當時,他們聽說,隔壁村有一個當摸金校尉的年輕人發了大財,還在村裏蓋了樓房,洋氣十足,引來無數人的羨慕,三兄弟也起了想法。
李二狗提議,反正曾大奎對風水道行那些東西,早就爛熟於胸,何不物盡其用,人盡其才呢?三人聯手,肯定要比隔壁村,那不入流的年輕人要強得多,到時候不但可以發大財,還可以引來無數人的羨慕。
更何況,他們臨近的幾個村裏,本來就流傳著一個傳說。
“石龍對石虎,黃金萬萬五。”就是這半句口訣。
曾大奎便從中算出了一個驚天大秘密,也就是傳說中的藏寶地點。
為了求證這個傳說到底是不是真的,三人便周密計劃了一番,悄悄購買了許多裝備,還租了一條小船,趁著夜幕,暗中來到了這陰冷凶險的岷江之中。
他們現在身處的這段江,在當地叫鬼哭崖,是出了名的又凶,又險,又陰。
凶,是因為經常出人命,險,是江麵兩邊的地勢極其險要,陰,是據說江中經常鬧鬼。
在江的西岸,是地勢凶險的白虎崖,此崖由三十三座險峰相連,險要無比,遠看好似一群餓虎搶食,直撲江麵,給人一種凶多吉少的壓抑之感。
東岸,三十裏外,有一座青龍山,青龍山上還有一座青龍觀,據說是古代的高僧為了鎮住江中的一條青龍專門修建的,至今還流傳著,江中有龍的傳說,每隔三十年,就會有一條青龍從江底竄出,掀起血雨腥風。
三人所在的地勢在風水中,叫“虎踞龍盤,龍肚藏海”,是一塊難得的好寶地。
如今正是寒冬時節,四川盆地最冷的時候,江麵上早已升起了濃濃的大霧,白茫茫一片,不見星辰,是一個不適宜出門的日子。
滾滾的岷江上遊,還不時衝下來許多沉木,有些沉木重達數噸,堅硬無比,又很難發現,很容易將小船撞翻,因此三人的處境可以說十分凶險。
此時,曾大奎對這刺骨的寒冷渾然不覺,因為他的注意力全在水下。

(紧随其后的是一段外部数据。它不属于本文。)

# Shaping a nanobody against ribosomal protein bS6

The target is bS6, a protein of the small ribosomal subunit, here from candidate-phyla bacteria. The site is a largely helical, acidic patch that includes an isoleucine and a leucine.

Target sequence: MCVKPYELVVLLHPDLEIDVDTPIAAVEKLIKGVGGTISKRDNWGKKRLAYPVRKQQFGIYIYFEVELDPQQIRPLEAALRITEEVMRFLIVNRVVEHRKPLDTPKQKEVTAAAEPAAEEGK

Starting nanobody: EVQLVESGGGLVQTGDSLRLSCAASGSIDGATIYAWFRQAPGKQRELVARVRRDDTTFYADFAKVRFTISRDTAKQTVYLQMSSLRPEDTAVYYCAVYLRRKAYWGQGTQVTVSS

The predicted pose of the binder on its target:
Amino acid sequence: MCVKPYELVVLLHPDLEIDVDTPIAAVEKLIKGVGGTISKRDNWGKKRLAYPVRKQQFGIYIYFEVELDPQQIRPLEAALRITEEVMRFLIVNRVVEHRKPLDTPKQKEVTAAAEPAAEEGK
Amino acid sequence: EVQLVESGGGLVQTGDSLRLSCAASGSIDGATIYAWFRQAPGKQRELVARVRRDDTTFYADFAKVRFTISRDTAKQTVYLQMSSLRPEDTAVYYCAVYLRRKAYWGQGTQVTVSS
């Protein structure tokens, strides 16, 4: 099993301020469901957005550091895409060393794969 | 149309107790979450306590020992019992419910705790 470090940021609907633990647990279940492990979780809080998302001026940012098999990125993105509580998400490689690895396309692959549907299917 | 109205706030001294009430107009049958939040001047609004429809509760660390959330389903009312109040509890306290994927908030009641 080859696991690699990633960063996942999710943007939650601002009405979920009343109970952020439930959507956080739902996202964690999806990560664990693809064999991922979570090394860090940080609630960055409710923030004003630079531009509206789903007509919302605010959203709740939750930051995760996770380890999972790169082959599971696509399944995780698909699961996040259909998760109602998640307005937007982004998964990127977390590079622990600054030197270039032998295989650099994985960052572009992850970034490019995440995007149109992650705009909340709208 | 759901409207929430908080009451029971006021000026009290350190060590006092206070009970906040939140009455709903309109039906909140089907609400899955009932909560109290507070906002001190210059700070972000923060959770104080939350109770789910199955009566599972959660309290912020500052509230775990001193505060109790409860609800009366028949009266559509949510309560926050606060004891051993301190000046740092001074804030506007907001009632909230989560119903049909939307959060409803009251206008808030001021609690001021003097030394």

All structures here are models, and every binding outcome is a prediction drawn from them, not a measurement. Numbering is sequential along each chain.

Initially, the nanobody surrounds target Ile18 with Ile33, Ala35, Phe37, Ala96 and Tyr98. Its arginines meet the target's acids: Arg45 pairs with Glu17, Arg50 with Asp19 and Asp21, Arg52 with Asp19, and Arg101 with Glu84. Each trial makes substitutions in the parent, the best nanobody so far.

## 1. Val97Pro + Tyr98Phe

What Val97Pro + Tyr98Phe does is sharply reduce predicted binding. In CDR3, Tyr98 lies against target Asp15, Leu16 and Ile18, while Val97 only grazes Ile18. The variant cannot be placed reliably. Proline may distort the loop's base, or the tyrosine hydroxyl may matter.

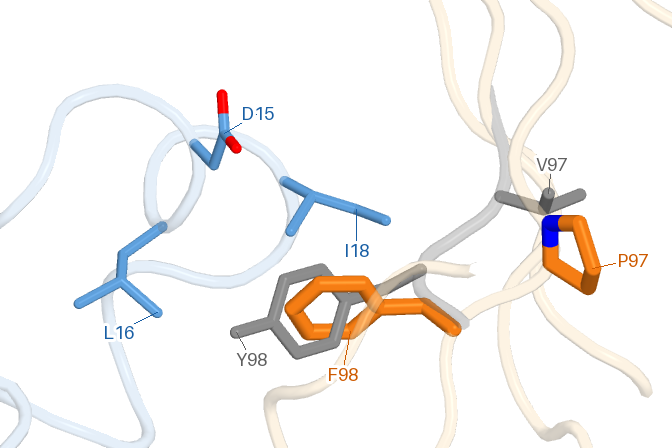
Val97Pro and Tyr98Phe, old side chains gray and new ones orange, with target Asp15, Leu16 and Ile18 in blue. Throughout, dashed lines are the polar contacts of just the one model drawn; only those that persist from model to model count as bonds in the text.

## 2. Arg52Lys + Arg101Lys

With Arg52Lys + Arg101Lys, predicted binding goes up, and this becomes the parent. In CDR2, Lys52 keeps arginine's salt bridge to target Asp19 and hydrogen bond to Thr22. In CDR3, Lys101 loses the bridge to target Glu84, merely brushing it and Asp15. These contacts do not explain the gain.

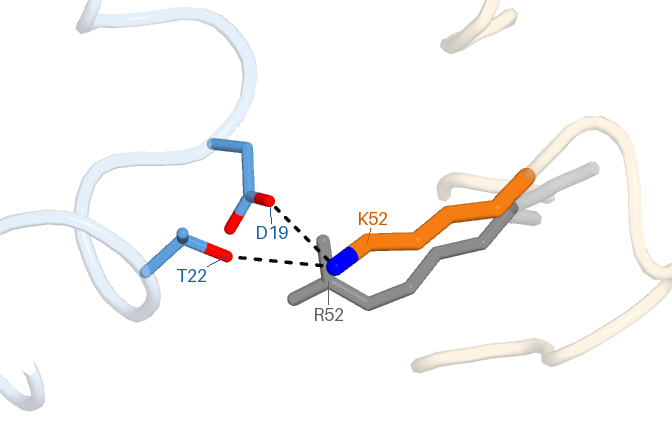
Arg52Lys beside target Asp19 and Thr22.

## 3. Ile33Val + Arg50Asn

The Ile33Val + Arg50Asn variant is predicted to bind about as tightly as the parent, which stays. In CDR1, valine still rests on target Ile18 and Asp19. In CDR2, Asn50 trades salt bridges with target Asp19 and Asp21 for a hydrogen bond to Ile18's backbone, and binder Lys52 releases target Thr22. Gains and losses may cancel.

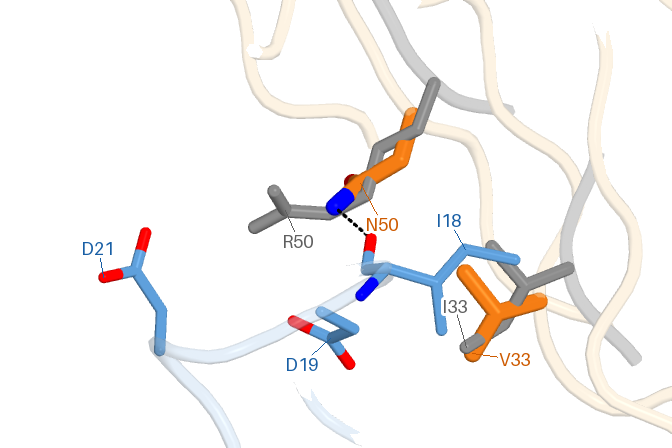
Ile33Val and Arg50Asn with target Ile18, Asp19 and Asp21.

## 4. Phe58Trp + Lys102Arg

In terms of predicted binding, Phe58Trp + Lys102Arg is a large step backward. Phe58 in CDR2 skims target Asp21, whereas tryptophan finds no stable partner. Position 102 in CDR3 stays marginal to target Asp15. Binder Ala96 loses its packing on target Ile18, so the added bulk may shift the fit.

他已經仔細推算過,此時腳下的江底,地勢最詭異,風水最異常,所以如果有寶藏,寶藏一定在這附近,而且此處的風水也很適合沉寶藏金,又有天險保護,一般的盜墓賊很難想到。
隻不過由於江水很深,又是大半夜的,很難確定具體的位置,沒有幾個小時的功夫,是不要想輕易撈到寶藏的。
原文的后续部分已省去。